Extracted records:
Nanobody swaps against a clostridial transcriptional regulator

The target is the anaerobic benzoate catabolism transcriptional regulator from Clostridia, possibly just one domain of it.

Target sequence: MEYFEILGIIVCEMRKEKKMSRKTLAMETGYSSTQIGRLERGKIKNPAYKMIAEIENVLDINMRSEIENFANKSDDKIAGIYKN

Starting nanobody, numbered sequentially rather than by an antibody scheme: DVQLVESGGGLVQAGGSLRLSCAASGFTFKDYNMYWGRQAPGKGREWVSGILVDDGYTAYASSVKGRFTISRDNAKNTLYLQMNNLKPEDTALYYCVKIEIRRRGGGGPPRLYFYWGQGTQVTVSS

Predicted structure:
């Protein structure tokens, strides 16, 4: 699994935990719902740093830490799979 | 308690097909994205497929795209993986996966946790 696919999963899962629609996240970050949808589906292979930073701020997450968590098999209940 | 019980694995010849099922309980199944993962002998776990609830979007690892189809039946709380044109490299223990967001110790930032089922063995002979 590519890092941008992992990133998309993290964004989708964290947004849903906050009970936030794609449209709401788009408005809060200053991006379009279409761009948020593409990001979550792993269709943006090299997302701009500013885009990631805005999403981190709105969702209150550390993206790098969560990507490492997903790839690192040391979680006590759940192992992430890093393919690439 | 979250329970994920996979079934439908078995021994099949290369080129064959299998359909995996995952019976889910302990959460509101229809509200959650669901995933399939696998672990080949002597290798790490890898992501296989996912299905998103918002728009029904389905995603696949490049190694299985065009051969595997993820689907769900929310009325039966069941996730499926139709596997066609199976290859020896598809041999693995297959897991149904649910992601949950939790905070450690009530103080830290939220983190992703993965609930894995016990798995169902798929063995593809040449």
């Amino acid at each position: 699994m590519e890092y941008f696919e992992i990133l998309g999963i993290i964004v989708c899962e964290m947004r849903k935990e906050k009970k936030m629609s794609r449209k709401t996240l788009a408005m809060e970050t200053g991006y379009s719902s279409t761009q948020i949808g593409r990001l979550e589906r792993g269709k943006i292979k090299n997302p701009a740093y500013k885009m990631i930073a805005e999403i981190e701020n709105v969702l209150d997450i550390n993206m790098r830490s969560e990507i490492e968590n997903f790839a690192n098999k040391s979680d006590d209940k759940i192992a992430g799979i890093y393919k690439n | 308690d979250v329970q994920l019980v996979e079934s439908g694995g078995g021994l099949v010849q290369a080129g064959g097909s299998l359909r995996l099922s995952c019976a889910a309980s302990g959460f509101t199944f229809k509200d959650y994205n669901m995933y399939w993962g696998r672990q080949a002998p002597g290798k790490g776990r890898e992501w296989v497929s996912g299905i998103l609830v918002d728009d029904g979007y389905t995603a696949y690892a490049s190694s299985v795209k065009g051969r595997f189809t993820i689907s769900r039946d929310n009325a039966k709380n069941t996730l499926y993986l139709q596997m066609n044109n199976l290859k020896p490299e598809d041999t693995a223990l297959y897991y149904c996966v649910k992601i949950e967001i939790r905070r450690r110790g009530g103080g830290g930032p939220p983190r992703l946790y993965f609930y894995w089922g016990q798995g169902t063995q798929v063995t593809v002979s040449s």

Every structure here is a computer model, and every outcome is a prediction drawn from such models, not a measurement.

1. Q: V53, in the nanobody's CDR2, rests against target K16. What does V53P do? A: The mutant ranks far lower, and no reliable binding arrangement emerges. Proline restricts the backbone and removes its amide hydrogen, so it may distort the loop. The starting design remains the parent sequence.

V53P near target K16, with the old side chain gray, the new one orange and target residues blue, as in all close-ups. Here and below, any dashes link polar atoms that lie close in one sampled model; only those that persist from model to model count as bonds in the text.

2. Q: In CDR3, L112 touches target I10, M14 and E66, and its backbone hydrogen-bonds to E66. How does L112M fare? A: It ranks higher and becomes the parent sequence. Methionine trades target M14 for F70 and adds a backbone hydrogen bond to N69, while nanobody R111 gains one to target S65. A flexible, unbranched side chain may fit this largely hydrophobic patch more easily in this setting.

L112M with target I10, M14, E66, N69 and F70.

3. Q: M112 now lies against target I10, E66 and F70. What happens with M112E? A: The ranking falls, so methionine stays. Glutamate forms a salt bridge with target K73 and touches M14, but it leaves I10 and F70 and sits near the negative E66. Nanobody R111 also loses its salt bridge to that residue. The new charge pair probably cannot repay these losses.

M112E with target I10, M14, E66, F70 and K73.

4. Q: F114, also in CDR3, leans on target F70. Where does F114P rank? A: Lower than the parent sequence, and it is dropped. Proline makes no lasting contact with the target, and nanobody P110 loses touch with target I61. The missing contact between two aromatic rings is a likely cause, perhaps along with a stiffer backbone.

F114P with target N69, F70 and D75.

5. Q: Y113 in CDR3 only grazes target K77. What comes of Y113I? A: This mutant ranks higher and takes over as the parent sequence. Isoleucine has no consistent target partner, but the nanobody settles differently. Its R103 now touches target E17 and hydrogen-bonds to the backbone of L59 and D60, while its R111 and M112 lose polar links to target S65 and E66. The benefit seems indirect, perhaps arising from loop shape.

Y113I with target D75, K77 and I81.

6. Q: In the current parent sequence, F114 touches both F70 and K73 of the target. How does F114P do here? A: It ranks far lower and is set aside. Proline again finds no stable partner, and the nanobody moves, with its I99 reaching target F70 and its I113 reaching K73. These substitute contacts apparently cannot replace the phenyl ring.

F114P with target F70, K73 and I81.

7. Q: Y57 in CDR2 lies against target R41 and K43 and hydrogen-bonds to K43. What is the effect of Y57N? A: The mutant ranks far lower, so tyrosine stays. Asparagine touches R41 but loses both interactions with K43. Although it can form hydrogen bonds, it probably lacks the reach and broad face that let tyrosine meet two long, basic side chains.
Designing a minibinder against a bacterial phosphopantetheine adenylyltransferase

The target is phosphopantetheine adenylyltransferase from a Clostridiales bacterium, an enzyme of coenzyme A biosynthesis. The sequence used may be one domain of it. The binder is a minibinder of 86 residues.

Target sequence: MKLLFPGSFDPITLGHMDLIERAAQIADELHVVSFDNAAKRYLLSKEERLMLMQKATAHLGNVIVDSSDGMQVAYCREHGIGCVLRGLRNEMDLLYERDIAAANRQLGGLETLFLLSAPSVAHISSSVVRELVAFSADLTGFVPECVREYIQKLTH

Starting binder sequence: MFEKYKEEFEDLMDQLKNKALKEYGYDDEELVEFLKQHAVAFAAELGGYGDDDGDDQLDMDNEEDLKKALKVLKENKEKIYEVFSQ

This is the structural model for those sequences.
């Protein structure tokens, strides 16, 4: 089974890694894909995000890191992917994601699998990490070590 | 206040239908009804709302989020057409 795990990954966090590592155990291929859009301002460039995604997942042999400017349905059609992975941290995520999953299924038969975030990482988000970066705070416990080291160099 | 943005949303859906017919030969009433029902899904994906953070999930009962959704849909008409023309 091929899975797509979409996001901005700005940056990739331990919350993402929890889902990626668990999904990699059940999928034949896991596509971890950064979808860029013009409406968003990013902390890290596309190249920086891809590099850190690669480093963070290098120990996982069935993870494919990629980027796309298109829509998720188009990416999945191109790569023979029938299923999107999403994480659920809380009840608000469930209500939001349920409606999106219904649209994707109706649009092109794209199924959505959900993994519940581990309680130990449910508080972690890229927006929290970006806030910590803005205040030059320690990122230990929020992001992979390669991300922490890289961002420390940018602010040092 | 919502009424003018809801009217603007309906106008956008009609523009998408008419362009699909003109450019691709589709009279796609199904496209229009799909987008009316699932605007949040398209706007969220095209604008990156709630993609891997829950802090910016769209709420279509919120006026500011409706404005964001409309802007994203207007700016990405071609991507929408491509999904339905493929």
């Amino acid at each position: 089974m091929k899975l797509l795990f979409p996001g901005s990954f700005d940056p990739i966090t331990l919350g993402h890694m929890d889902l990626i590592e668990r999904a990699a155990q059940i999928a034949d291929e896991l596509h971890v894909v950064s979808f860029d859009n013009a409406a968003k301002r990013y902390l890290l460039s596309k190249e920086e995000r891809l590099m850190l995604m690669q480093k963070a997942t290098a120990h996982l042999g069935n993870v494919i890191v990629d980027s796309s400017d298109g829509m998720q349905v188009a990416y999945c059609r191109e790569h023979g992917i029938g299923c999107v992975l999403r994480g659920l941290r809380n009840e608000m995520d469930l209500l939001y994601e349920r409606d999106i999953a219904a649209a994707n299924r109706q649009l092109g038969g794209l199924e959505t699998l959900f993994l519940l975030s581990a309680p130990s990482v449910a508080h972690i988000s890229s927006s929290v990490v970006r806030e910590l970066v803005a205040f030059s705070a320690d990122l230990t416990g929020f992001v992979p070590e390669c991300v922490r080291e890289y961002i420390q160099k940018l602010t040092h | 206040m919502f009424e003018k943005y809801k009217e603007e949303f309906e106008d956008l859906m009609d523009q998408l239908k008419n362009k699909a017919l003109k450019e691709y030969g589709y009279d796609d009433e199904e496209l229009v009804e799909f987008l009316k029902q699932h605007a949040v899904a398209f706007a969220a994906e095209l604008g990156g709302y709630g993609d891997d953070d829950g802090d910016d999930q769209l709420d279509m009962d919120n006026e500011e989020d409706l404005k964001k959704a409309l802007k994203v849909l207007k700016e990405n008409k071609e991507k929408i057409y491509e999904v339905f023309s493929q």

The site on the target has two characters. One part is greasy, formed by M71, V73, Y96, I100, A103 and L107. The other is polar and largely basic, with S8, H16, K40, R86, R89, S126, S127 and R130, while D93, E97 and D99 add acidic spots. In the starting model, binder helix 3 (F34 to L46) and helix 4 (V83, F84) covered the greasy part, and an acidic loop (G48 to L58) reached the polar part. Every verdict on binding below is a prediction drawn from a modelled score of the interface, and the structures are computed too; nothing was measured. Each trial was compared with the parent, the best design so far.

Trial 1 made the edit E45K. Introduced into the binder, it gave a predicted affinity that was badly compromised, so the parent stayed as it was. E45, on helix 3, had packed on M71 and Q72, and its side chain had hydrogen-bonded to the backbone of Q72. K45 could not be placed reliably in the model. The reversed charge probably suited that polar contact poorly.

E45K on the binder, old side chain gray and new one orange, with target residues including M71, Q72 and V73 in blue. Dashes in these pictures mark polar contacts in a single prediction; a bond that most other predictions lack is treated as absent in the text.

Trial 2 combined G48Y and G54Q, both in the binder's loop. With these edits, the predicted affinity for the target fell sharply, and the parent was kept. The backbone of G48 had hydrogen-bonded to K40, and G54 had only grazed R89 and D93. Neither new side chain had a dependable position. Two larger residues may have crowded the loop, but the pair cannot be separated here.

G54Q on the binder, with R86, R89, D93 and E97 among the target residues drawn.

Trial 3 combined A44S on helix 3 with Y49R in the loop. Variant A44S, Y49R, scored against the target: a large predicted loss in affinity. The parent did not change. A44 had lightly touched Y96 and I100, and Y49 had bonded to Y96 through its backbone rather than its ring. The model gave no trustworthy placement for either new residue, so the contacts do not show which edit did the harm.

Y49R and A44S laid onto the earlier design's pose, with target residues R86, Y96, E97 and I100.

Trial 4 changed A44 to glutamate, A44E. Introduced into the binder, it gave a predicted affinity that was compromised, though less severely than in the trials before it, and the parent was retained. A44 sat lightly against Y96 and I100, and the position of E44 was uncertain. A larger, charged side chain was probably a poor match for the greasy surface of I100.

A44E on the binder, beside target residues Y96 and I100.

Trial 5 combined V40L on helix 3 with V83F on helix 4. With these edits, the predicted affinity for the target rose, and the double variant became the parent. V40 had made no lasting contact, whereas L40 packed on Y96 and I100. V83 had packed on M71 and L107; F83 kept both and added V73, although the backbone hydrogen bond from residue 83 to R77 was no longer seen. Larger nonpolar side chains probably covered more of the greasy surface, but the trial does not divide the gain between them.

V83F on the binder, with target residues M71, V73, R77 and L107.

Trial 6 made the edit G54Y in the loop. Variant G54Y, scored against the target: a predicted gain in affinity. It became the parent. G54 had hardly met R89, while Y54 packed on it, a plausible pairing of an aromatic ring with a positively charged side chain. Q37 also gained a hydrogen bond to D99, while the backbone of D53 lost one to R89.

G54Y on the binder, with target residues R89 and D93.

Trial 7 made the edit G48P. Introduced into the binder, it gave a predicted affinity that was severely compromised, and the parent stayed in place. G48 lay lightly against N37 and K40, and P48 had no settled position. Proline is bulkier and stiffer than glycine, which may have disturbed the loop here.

### What is required
Reproduce exactly the line bearing "Trial 5 combined" and all the lines that come after it in the records above; add nothing.

### Task output
Trial 5 combined V40L on helix 3 with V83F on helix 4. With these edits, the predicted affinity for the target rose, and the double variant became the parent. V40 had made no lasting contact, whereas L40 packed on Y96 and I100. V83 had packed on M71 and L107; F83 kept both and added V73, although the backbone hydrogen bond from residue 83 to R77 was no longer seen. Larger nonpolar side chains probably covered more of the greasy surface, but the trial does not divide the gain between them.

V83F on the binder, with target residues M71, V73, R77 and L107.

Trial 6 made the edit G54Y in the loop. Variant G54Y, scored against the target: a predicted gain in affinity. It became the parent. G54 had hardly met R89, while Y54 packed on it, a plausible pairing of an aromatic ring with a positively charged side chain. Q37 also gained a hydrogen bond to D99, while the backbone of D53 lost one to R89.

G54Y on the binder, with target residues R89 and D93.

Trial 7 made the edit G48P. Introduced into the binder, it gave a predicted affinity that was severely compromised, and the parent stayed in place. G48 lay lightly against N37 and K40, and P48 had no settled position. Proline is bulkier and stiffer than glycine, which may have disturbed the loop here.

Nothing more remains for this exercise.